LUCY JACKSON: My Dad is a rugby league legend, having played for Queensland and Australia. But few people know he carried a terrible injury throughout his career. He was abused as a child.

UNIDENTIFIED: In 1997 footballer Peter Jackson died of a drug overdose. He and the family he left behind are just a few of the many victims of child abuse.


JOHN THOMPSON: The founder of ASCA, Liz Mullinar says men who are victims particularly must be encouraged to speak out.

LIZ MULLINAR: I think men particularly the shame, as I mentioned before, is extraordinary. Because if you're 15 and you're sexually abused by a man what does society think of you? What would anyone here think if they heard or read in the newspaper that a 15 year-old had been sexually abused? You'd all think, 'Oh, well, he's old enough to say no.' And they don't realise that is not a possibility.

I've heard that so many times and I think Peter's letter points out how powerless he felt even though he was a 15 year-old boy.

JOHN THOMPSON: The campaign emphasises that the victims of this sort of abuse cannot ignore it. With figures indicating that 80 per cent of prisoners, 70 per cent of drug users and 70 per cent of child abusers having themselves been assaulted as children.

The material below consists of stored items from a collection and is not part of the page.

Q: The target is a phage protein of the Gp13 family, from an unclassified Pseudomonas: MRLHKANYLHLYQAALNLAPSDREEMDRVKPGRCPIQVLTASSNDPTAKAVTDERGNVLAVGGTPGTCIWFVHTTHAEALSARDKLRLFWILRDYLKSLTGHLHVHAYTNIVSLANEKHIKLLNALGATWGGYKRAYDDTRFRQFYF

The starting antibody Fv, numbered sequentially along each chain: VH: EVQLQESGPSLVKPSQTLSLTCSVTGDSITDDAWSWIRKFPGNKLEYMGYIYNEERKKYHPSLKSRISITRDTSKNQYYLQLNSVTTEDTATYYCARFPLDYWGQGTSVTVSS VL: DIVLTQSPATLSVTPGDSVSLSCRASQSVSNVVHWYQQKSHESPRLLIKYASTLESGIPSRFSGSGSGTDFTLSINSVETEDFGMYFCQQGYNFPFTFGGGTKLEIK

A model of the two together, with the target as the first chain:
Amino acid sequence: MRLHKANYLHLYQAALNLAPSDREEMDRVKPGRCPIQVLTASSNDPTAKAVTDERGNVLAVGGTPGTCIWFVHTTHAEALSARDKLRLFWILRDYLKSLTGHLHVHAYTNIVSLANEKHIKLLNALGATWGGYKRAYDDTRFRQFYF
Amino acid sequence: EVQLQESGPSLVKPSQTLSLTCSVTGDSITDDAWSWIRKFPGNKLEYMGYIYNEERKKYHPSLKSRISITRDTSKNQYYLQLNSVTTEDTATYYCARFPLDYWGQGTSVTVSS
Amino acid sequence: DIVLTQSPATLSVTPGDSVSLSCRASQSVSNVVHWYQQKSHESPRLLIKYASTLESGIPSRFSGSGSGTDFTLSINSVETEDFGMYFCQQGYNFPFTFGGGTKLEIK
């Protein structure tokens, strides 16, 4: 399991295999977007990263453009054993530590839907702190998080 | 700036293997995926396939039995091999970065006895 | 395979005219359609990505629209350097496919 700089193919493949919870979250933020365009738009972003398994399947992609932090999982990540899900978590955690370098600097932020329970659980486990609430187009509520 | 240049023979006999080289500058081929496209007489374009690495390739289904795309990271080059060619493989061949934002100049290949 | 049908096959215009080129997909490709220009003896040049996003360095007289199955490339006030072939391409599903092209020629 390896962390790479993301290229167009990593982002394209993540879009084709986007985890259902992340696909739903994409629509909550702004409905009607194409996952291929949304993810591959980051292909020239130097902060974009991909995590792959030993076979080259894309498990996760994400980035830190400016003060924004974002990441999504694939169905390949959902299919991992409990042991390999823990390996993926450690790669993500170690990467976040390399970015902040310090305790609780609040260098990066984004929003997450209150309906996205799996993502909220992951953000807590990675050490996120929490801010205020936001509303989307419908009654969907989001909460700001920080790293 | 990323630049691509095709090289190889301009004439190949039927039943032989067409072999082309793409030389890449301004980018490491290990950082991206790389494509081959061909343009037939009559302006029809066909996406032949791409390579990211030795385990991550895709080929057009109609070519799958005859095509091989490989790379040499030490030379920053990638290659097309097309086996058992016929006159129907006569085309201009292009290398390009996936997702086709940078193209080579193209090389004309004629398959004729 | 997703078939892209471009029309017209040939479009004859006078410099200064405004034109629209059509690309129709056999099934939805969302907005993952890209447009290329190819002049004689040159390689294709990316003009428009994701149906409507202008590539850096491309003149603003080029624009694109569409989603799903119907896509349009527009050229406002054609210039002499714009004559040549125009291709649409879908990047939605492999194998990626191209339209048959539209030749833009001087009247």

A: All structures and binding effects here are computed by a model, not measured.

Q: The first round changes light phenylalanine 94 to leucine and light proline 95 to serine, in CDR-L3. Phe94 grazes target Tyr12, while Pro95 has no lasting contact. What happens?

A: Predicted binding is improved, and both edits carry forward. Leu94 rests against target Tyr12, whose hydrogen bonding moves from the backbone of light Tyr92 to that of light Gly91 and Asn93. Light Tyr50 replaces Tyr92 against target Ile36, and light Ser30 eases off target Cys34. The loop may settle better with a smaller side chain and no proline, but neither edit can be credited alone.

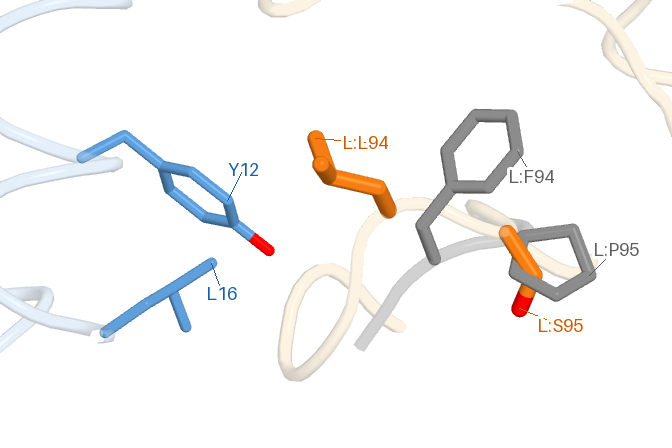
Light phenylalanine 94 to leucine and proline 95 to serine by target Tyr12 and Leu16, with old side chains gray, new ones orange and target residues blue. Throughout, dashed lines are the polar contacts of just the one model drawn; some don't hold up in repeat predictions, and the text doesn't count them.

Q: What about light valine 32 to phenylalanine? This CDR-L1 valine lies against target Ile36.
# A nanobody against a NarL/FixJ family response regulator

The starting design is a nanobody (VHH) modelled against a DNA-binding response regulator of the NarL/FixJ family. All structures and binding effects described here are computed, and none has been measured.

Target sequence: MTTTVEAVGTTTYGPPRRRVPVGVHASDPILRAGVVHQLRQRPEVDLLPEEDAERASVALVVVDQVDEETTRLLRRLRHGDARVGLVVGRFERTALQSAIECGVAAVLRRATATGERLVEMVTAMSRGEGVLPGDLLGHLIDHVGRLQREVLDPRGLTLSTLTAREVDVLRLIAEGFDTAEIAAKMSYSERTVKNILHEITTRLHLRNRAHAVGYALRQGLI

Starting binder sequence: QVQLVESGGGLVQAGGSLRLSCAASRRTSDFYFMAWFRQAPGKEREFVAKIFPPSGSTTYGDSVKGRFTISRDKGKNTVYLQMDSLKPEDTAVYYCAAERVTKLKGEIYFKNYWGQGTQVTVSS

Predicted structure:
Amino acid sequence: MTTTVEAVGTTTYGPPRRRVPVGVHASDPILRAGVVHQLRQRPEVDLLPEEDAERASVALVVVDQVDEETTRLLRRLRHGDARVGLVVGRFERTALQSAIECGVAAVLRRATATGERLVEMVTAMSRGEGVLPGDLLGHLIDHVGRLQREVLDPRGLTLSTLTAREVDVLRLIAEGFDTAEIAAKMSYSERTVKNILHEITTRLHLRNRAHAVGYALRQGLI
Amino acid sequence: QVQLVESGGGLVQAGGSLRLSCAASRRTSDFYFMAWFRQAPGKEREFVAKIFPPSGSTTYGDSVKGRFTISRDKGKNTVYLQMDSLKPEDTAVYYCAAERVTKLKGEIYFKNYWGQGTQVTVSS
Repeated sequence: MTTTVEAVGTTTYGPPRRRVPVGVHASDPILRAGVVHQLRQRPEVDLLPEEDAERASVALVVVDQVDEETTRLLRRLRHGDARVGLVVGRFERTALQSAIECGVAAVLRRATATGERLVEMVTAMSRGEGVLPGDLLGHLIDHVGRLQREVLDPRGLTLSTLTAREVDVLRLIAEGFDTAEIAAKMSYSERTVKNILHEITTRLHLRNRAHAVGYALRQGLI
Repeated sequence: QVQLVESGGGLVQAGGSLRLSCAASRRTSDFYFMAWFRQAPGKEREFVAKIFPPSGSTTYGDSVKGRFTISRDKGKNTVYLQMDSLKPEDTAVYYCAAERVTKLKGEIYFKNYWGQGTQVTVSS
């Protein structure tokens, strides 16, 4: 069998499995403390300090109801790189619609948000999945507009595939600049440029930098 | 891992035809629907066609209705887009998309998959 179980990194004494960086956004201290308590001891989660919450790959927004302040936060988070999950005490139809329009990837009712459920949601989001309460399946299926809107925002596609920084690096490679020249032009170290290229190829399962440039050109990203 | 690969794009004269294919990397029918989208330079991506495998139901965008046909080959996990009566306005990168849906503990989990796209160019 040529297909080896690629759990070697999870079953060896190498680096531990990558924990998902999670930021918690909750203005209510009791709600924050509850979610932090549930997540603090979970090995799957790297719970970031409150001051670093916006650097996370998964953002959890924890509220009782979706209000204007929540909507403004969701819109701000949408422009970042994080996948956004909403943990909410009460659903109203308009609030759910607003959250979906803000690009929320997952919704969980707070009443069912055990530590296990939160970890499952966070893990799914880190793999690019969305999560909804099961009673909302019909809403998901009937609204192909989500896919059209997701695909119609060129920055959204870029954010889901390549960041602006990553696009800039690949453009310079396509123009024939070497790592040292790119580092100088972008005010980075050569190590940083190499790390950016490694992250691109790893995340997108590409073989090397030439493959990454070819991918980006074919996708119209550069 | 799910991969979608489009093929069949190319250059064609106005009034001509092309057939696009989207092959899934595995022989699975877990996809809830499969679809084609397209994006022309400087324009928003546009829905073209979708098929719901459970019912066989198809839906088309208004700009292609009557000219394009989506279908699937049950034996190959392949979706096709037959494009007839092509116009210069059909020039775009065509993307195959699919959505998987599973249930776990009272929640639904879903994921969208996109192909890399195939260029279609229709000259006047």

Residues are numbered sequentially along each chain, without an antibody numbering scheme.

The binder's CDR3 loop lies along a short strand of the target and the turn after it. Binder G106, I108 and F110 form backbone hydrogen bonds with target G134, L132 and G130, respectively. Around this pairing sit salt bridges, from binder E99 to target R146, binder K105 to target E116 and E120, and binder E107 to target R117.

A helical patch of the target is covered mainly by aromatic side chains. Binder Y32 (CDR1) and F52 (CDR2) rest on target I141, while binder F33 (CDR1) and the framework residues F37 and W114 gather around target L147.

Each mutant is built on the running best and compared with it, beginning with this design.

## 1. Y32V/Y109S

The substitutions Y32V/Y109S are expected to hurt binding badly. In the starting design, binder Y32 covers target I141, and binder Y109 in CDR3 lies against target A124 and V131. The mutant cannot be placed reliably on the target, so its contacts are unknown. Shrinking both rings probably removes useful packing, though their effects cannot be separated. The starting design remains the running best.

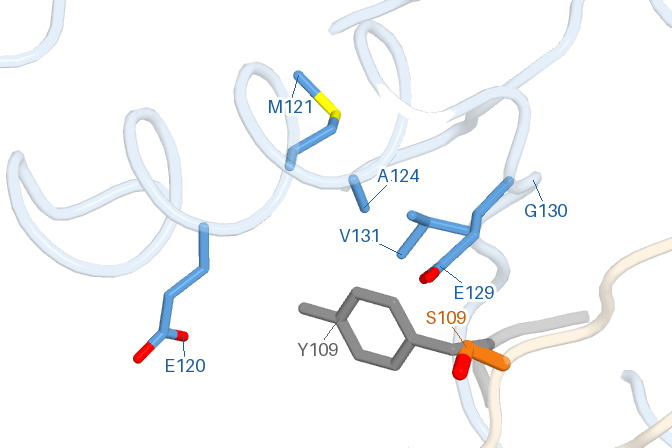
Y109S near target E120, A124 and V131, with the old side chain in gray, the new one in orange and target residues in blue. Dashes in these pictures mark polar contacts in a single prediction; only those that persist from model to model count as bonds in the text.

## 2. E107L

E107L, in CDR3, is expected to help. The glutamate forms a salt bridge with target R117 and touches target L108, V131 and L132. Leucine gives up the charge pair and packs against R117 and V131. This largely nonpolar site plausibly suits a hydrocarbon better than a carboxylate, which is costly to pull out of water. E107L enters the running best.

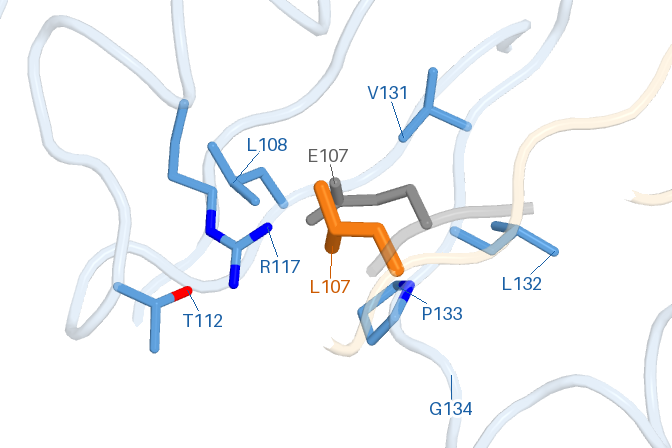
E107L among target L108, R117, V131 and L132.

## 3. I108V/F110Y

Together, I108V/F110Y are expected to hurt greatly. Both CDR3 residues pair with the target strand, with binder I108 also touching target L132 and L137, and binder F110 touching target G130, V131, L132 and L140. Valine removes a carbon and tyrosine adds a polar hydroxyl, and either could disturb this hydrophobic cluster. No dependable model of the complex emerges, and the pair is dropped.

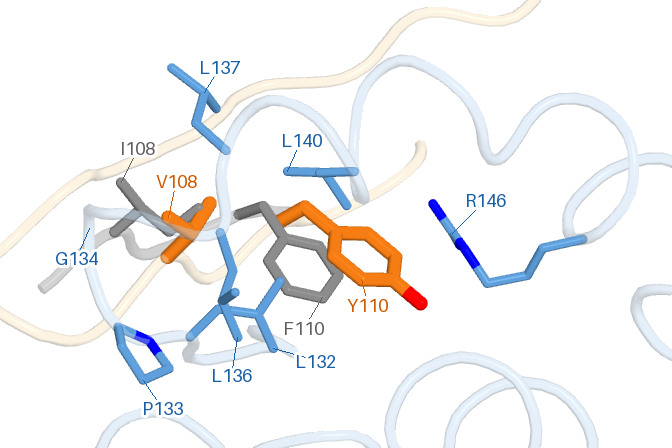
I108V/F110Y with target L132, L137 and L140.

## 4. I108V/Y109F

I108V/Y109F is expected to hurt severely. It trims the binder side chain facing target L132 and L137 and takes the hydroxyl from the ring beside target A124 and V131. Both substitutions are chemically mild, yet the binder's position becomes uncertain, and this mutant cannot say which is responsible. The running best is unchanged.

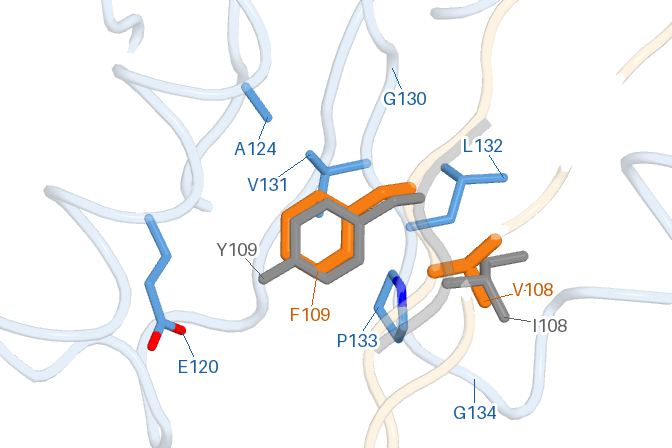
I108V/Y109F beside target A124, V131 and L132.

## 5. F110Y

SIOBHAN JACKSON: I hope a victim will identify with Peter and realise that being sexually abused is nothing to be ashamed of. I hope a paedophile will acknowledge the lifelong destroying pain caused by their actions and seek help. And I hope a child caught in an abusive situation will have the strength and courage to say no, and to tell someone, and to help break the silence. Thank you for your message, Peter.

COMPERE: Siobhan Jackson, launching that special campaign today. And our report by John Thompson.